Johannes Kepler was not only an early astronomer, he was also a practicing astrologer to a Prussian prince. According to Renstrom, many of Kepler’s colleagues questioned his practice of astrology. Renstrom said, "Kepler basically said this is the way you make a living. The astronomers were really bitter because nobody wanted to hire an astronomer to look at the stars; they wanted to hire an astronomer to tell them about the future."

In the early 1900s, astrology took off in the United States. "It came to America in the almanacs — it came over with the first colonists. The Farmers’ Almanac tells us about the phases of the moon and when to plant and not plant — that’s astrology," Renstrom said. Astrology made its first appearance in mainstream print in 1911 in Ladies’ Home Journal magazine. A few years later, the first astrology column appeared in a newspaper in Chicago, and from there it spread to almost every publication, on to radio, and eventually television.

Astrology is practiced globally. Some cultures certainly put more emphasis on the practice than others. Renstrom said, "No one is going to be able to compete in terms of prominence with India and China — everything is mapped over there. The contribution America made that no one else did was psychological astrology. America was the first country to really wed astrology to someone’s psychology and use it to understand your behavior and potential as a person and use it to better yourself. India and China had a much more socially ascribed astrology. This is your social place, this is your rank, this is your file. The Europeans, like the French and the English, were much more absorbed in political astrology. By the time it comes to America, it comes out of our self-help tradition. Astrology is going to help me become a better person, and if you look at the history of astrology, that’s a very different message than what was being talked about before."

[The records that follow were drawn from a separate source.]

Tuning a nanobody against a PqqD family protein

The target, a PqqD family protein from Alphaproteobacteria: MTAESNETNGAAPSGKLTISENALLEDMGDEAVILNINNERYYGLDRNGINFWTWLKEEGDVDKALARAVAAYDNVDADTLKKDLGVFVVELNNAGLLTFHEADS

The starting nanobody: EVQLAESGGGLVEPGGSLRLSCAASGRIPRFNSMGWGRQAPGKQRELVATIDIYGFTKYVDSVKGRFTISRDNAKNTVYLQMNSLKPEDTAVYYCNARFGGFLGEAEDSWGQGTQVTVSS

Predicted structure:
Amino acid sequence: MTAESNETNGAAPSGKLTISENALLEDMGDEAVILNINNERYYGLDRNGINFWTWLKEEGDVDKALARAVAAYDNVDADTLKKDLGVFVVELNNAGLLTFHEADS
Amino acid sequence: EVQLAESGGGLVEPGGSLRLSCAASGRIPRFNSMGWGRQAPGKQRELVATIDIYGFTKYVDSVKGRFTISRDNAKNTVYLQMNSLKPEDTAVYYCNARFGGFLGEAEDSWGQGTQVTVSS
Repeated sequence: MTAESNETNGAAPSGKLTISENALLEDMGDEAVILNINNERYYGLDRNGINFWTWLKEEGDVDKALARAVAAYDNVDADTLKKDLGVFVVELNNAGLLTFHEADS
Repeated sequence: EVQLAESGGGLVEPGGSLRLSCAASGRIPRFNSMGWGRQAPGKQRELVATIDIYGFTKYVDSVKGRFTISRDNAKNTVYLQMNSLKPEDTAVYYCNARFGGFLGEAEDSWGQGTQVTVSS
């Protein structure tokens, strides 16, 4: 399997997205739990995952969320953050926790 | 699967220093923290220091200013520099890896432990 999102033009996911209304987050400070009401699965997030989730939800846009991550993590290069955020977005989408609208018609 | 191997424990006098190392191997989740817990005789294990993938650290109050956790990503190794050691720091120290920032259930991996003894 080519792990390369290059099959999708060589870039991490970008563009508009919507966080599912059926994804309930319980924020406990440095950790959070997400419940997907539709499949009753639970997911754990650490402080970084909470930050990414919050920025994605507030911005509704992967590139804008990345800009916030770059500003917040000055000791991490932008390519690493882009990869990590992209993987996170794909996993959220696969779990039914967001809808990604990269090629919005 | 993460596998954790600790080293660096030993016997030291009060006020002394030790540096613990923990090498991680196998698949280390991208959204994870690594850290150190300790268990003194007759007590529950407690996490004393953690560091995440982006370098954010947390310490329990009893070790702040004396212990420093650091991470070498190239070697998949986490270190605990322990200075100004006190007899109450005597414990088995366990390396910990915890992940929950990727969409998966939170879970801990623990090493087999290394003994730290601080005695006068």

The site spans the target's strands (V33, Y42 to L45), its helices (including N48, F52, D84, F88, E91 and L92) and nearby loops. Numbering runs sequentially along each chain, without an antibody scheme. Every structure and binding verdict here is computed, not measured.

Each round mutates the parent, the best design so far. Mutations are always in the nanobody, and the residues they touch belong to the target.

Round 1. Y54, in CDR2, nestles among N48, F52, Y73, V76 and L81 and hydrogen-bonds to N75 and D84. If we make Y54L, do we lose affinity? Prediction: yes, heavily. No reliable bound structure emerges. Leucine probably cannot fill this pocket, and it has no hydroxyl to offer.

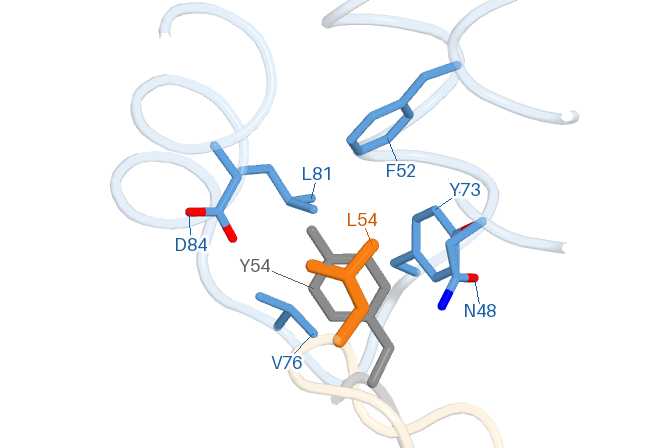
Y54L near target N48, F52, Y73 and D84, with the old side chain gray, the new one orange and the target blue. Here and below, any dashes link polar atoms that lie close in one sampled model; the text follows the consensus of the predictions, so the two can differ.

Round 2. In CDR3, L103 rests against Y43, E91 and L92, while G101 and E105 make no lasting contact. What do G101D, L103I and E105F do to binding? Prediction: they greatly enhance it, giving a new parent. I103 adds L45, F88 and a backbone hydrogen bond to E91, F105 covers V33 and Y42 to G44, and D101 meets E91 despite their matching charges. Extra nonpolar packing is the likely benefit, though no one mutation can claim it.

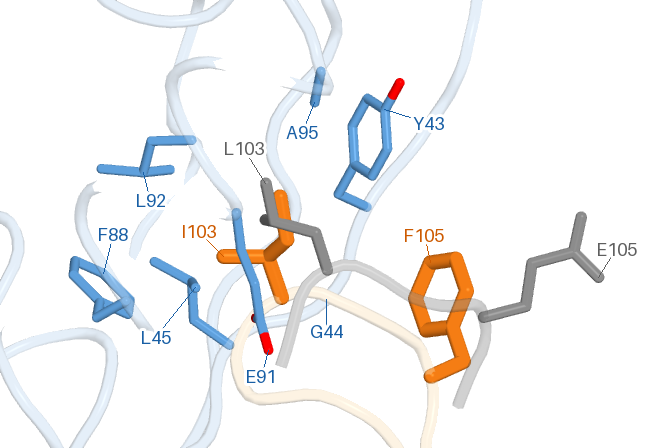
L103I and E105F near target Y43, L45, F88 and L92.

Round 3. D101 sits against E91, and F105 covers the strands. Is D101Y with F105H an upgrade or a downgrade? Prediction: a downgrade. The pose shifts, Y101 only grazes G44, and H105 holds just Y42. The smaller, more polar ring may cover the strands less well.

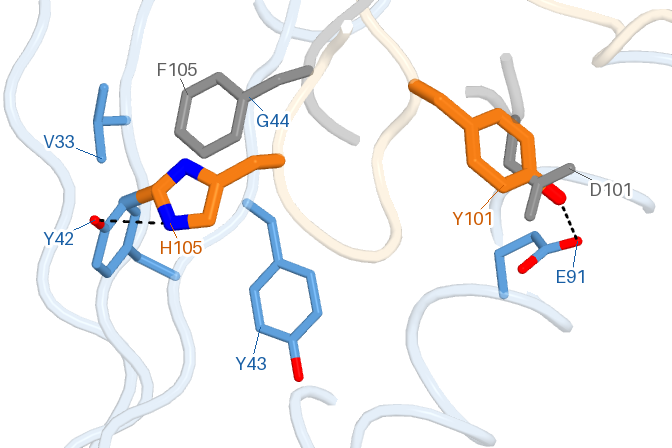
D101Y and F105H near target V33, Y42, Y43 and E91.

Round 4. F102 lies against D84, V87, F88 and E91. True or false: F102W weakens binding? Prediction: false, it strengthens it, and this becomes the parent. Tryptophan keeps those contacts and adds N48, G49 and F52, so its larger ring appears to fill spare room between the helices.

I’m a Leo, and I occasionally check my horoscope online or in the newspaper. Sometimes I feel like those few sentences are talking directly to me and spot on, and sometimes it just looks like fluff. So how does an astrologer determine what the most important message is for such a broad audience? Renstrom said, "People are looking at the horoscope like they would a weather report or a stock report. What’s up today? Basically is it a good day or a bad day? If it’s a bad day, what do I need to know to get around it? I do the charts on a weekly basis. I draw what is called a sunrise chart. Basically, you draw up a chart using a specific sign as its own rising sign. So you draw a chart for each one of the signs for that week and make the predictions from there. It’s about going down those paths and retrieving information for the person, whether a client is one person, or whether it’s 2.5 million people reading your column. You have to adjust it for that."

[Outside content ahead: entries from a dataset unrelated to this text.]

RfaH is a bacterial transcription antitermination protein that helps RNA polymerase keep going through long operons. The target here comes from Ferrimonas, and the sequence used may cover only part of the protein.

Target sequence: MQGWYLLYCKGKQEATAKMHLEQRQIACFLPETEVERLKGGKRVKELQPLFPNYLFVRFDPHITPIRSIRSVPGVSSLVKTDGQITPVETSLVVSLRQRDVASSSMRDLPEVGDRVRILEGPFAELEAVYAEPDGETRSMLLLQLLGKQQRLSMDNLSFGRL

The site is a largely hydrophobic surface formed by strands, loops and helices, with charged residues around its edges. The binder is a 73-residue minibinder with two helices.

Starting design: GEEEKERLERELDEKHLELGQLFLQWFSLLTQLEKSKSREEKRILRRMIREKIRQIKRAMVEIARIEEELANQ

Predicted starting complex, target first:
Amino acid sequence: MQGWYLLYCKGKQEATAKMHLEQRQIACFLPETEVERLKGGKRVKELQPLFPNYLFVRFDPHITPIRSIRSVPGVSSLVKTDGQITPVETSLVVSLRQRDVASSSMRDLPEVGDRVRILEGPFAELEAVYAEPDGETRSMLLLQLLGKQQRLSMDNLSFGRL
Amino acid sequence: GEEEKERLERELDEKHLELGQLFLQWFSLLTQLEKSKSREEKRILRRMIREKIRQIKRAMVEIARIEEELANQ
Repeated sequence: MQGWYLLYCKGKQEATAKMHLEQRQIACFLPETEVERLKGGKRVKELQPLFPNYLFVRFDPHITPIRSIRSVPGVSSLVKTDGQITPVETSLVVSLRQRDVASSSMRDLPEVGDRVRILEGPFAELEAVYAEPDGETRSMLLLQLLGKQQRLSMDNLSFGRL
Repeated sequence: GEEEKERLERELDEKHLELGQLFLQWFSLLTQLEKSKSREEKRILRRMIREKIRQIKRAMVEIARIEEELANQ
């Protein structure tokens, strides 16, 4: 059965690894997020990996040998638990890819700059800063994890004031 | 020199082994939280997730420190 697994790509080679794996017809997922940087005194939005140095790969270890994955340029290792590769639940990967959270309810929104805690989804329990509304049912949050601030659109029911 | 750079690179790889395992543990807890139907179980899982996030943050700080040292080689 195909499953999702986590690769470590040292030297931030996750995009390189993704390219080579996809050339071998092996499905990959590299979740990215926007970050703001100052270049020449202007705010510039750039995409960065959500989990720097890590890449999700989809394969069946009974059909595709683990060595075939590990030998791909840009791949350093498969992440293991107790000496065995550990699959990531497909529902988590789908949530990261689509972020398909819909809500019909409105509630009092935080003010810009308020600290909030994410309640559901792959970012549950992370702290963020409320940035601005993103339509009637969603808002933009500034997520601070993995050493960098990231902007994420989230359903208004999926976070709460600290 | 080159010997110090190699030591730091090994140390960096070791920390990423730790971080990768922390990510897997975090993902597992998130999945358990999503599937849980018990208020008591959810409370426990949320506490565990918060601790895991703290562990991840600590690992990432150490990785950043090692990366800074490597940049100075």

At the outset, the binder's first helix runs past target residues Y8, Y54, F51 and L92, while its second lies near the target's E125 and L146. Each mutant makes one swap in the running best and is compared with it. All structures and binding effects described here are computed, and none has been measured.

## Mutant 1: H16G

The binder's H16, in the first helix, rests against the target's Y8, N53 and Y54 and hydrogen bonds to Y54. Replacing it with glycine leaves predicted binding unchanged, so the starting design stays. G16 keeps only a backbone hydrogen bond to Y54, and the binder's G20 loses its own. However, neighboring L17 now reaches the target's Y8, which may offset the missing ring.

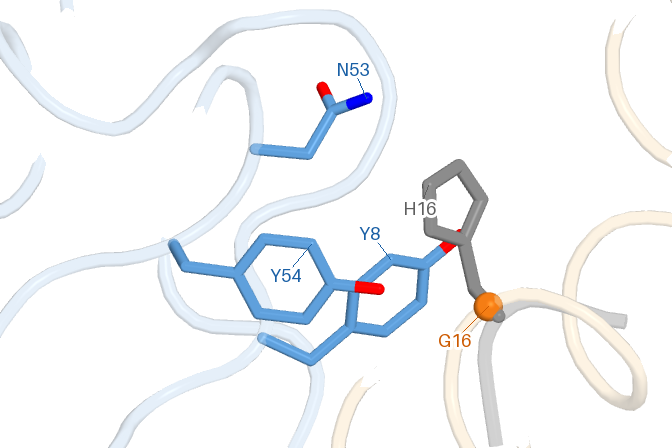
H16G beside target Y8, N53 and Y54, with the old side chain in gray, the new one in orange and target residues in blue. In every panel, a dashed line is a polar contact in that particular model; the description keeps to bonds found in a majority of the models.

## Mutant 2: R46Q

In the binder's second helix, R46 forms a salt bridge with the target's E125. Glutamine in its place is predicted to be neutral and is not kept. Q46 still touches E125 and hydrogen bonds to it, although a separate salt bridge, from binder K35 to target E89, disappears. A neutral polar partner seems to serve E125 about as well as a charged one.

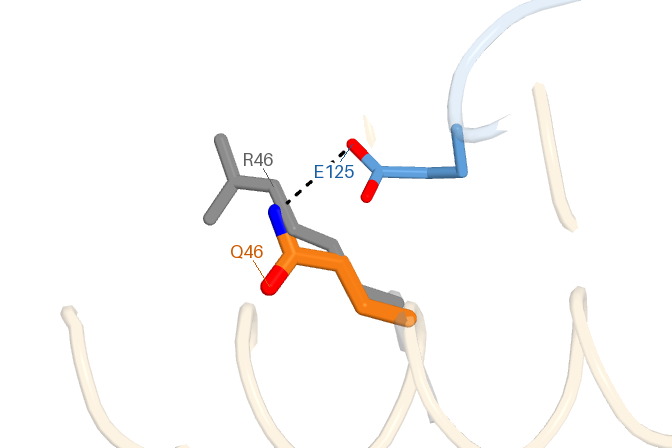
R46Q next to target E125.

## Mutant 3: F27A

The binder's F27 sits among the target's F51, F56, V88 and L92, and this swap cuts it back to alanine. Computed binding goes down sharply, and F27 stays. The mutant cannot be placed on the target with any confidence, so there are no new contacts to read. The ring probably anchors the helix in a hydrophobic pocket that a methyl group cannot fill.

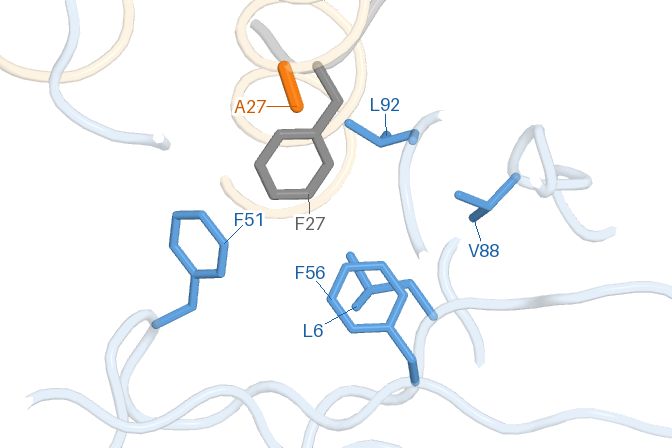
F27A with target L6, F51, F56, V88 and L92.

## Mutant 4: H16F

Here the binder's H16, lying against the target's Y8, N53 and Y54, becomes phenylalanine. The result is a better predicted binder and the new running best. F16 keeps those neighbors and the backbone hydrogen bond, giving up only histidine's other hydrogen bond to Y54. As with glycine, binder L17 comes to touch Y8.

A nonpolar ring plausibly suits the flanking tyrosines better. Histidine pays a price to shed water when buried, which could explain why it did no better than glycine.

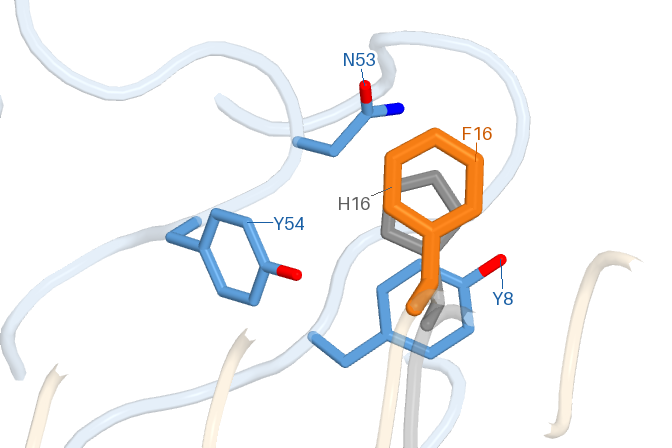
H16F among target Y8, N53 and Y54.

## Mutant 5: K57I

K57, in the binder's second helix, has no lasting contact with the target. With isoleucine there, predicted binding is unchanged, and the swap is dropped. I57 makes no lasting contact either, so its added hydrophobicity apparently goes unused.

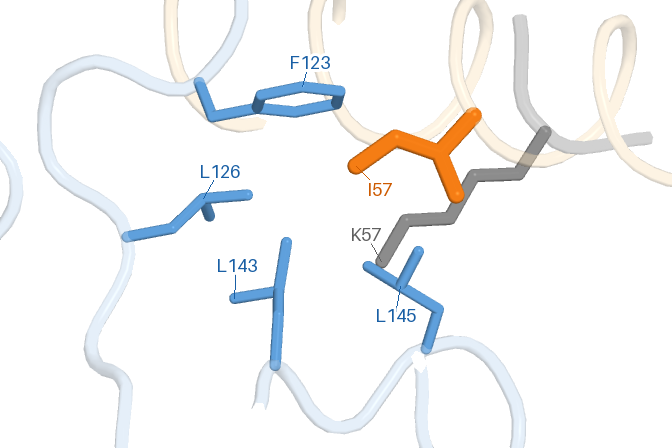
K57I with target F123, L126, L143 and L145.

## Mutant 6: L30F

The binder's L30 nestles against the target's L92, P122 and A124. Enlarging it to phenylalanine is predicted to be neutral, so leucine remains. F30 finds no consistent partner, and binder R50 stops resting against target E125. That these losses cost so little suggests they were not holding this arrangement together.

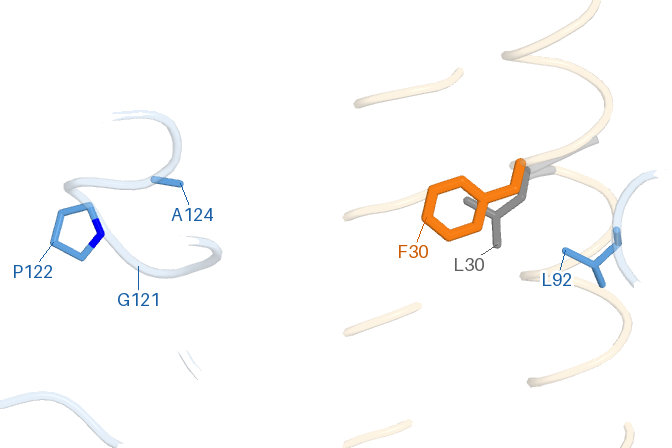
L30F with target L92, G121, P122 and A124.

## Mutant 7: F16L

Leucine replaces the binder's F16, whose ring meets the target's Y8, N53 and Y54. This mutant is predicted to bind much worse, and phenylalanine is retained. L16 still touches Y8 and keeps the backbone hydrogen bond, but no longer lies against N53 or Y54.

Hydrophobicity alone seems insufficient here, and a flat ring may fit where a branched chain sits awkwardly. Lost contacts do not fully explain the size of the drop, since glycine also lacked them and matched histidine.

Our night sky holds a lot of wonder to anyone who looks up at the many points of light. For thousands of years, travelers have used the stars to guide their way, to tell stories about heroes of centuries ago, and to wonder what lies beyond them. The stars influence our lives in so many different ways, it isn’t inconceivable that the way they line up and shift can affect our planet and our lives. In this Age of Aquarius, we’re watching the stars and planets more than ever — we have incredibly sophisticated equipment to view these celestial bodies. Science may be able to explain what elements make up these night lights, but they may never be able to explain the awe, wonder, and influence they apply to all of us.